Le propre des périodes de festivités est d’avoir une fin programmée. L’organisation de la transgression permet de faire à la soif d’excès la part de feu.

New York Public Library

Le potlatch, l’économie paradoxale de la dépense

Marcel Mauss avait déjà été fasciné par cette destruction purement somptuaire des richesses lorsqu’un chef « Peau- Rouge » en rencontre un autre. Le potlatch est une forme de rivalité par le don... Dans La part maudite, G. Bataille précise : « Le don ne pouvait acquérir à lui seul un pouvoir du fait d’un abandon de pouvoir. S’il détruisait l’objet dans la solitude nulle sorte de pouvoir n’en résulterait. Mais s’il (l’objet) est détruit devant l’autre ou s’il est donné, celui qui donne a pris effectivement au yeux de l’autre un pouvoir ». L’anéantissement des richesses sous les yeux d’un autre produit en contre partie une « monnaie de renommée ».

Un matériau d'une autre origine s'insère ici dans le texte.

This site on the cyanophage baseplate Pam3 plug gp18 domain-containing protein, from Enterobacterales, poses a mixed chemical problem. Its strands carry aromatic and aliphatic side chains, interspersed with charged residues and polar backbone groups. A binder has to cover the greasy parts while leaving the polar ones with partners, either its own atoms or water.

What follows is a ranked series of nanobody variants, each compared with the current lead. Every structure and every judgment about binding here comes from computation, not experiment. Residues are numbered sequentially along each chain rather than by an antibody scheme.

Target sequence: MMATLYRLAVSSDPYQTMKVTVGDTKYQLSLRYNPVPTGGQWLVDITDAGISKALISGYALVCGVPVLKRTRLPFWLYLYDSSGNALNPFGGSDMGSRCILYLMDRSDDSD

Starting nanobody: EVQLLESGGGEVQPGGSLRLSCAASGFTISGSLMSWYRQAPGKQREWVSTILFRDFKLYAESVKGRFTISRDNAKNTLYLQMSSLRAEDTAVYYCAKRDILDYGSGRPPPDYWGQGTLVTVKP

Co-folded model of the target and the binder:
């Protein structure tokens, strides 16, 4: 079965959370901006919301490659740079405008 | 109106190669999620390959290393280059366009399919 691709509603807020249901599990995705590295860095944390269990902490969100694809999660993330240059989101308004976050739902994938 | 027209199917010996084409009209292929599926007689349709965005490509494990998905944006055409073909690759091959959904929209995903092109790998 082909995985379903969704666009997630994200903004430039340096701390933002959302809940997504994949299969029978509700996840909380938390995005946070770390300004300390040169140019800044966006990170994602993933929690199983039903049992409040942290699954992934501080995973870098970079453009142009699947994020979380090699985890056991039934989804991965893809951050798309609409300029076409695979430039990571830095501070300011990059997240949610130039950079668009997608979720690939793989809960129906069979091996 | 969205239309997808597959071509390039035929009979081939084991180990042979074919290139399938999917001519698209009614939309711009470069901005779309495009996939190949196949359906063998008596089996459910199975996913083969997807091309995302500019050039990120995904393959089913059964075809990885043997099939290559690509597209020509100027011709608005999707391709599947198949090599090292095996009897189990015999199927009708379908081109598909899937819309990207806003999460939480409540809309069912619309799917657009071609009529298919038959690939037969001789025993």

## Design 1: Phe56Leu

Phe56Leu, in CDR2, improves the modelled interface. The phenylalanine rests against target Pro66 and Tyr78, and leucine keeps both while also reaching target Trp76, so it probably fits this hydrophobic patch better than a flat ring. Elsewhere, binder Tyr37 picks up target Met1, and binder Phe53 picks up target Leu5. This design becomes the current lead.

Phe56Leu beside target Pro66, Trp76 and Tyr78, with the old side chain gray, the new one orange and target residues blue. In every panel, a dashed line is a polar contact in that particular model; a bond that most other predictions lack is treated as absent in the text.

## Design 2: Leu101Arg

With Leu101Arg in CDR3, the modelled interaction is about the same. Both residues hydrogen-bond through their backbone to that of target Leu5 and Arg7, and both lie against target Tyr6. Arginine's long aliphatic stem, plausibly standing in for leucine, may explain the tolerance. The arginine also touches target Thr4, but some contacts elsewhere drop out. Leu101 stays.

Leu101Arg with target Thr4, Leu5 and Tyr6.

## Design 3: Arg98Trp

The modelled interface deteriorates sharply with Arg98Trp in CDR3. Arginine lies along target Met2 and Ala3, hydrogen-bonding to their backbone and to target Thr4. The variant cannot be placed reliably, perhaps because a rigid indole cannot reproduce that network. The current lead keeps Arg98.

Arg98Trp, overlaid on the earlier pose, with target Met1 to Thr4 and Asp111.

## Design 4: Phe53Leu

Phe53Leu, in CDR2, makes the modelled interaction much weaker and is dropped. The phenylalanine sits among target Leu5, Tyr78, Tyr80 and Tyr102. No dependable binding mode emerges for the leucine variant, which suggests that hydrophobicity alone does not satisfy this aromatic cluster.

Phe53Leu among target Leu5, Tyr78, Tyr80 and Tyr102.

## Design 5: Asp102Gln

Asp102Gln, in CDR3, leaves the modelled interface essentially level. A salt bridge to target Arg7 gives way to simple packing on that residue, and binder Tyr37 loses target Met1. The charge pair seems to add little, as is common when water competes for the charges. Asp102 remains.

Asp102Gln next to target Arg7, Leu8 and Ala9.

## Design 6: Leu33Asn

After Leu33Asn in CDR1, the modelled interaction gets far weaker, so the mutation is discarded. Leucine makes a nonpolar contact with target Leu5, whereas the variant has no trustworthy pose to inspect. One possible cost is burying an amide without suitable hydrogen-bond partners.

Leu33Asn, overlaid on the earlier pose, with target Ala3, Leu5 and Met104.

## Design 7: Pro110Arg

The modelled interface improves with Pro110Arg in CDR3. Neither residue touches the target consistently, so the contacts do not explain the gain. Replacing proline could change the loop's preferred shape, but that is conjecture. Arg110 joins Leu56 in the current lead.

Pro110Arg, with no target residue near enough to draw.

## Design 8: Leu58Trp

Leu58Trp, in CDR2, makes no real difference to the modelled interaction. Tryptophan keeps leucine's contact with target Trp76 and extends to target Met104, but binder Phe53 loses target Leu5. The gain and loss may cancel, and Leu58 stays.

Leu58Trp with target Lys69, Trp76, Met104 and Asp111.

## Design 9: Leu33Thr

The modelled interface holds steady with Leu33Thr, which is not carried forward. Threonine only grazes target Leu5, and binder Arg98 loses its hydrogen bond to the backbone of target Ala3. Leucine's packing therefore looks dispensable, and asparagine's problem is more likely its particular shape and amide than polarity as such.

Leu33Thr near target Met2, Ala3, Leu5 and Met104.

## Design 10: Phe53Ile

Pour M. Mauss, la genèse de la valeur est dans cet échange sans possession, dépourvu d’intérêt matériel et qui est un défi.

Le chef rival devra relever le défi en détruisant d’avantage. L’humiliation tombe sur ceux qui ne savent pas être suffisamment somptueux.

Etre riche, en ce sens, c’est pouvoir donner et détruire aux yeux des autres. La frénésie du luxe prend fatalement des formes ostentatoires.

G. Bataille souligne que les temps de consumation sacrée des richesses s’articulent avec ceux de l’accumulation (le temps profane). Les deux sont complémentaires. Mais le potlatch, dans son excès, rappelle aux mentalités occidentales qu’à coté de l’économie de production et d’accumulation, il y a un autre mode de fonctionnement, (lié d’ailleurs aux tendances fondamentales de la vie naturelle), et qui procède par abandon et destruction luxueuse.

 

 Bettmann Archive

Précision sur le sacré

Le sacré n’est pas une chose c’est le contraire d’une chose ; c’est la contagion d’une force qui nous dépasse et détruit toutes les distinctions. C’est pour cela qu’il y a du sacré dans l’érotisme qui mêle les corps comme il y en a aussi dans les expériences mystiques de l’extase. Le rituel religieux permet d’enchaîner l’excès du sacré par la rigueur symbolique de la règle.

 

La rigueur du rite contre la violence du sacré.

 «  Souvent nous sommes trompés, nous confondons le sacré et le bien, le sacré et la valeur. Nous ne connaissons du sacré que sa forme limitée, mise, à l’aide des rites, hors d’état de nuire. Nous croyons que ces rites qui l’évoquent ont pour fin de nous placer dans son pouvoir : ils ont la fin contraire de nous faire échapper à son pouvoir. Ces rites l’exilent, le bannissent, le lient[…] c’est seulement s’il est lié et non asservi, mais relégué au-delà de fermes barrières que la vie possible, profane, commence. Cette vie a besoin du sacré. Mais elle a d’avantage besoin de s’en défaire, de le limiter. Elle n’a besoin du sacré que pour l’avoir limité d’abord et rendu inoffensif.

Il n’y a pas de vie possible sans passions. Mais  toute vie serait impossible si le possible, à l’avance ne s’en était séparé » Conférence sur la  peste de Camus. L’interdit est ce qui limite la violence potentielle pour rendre un monde humain possible.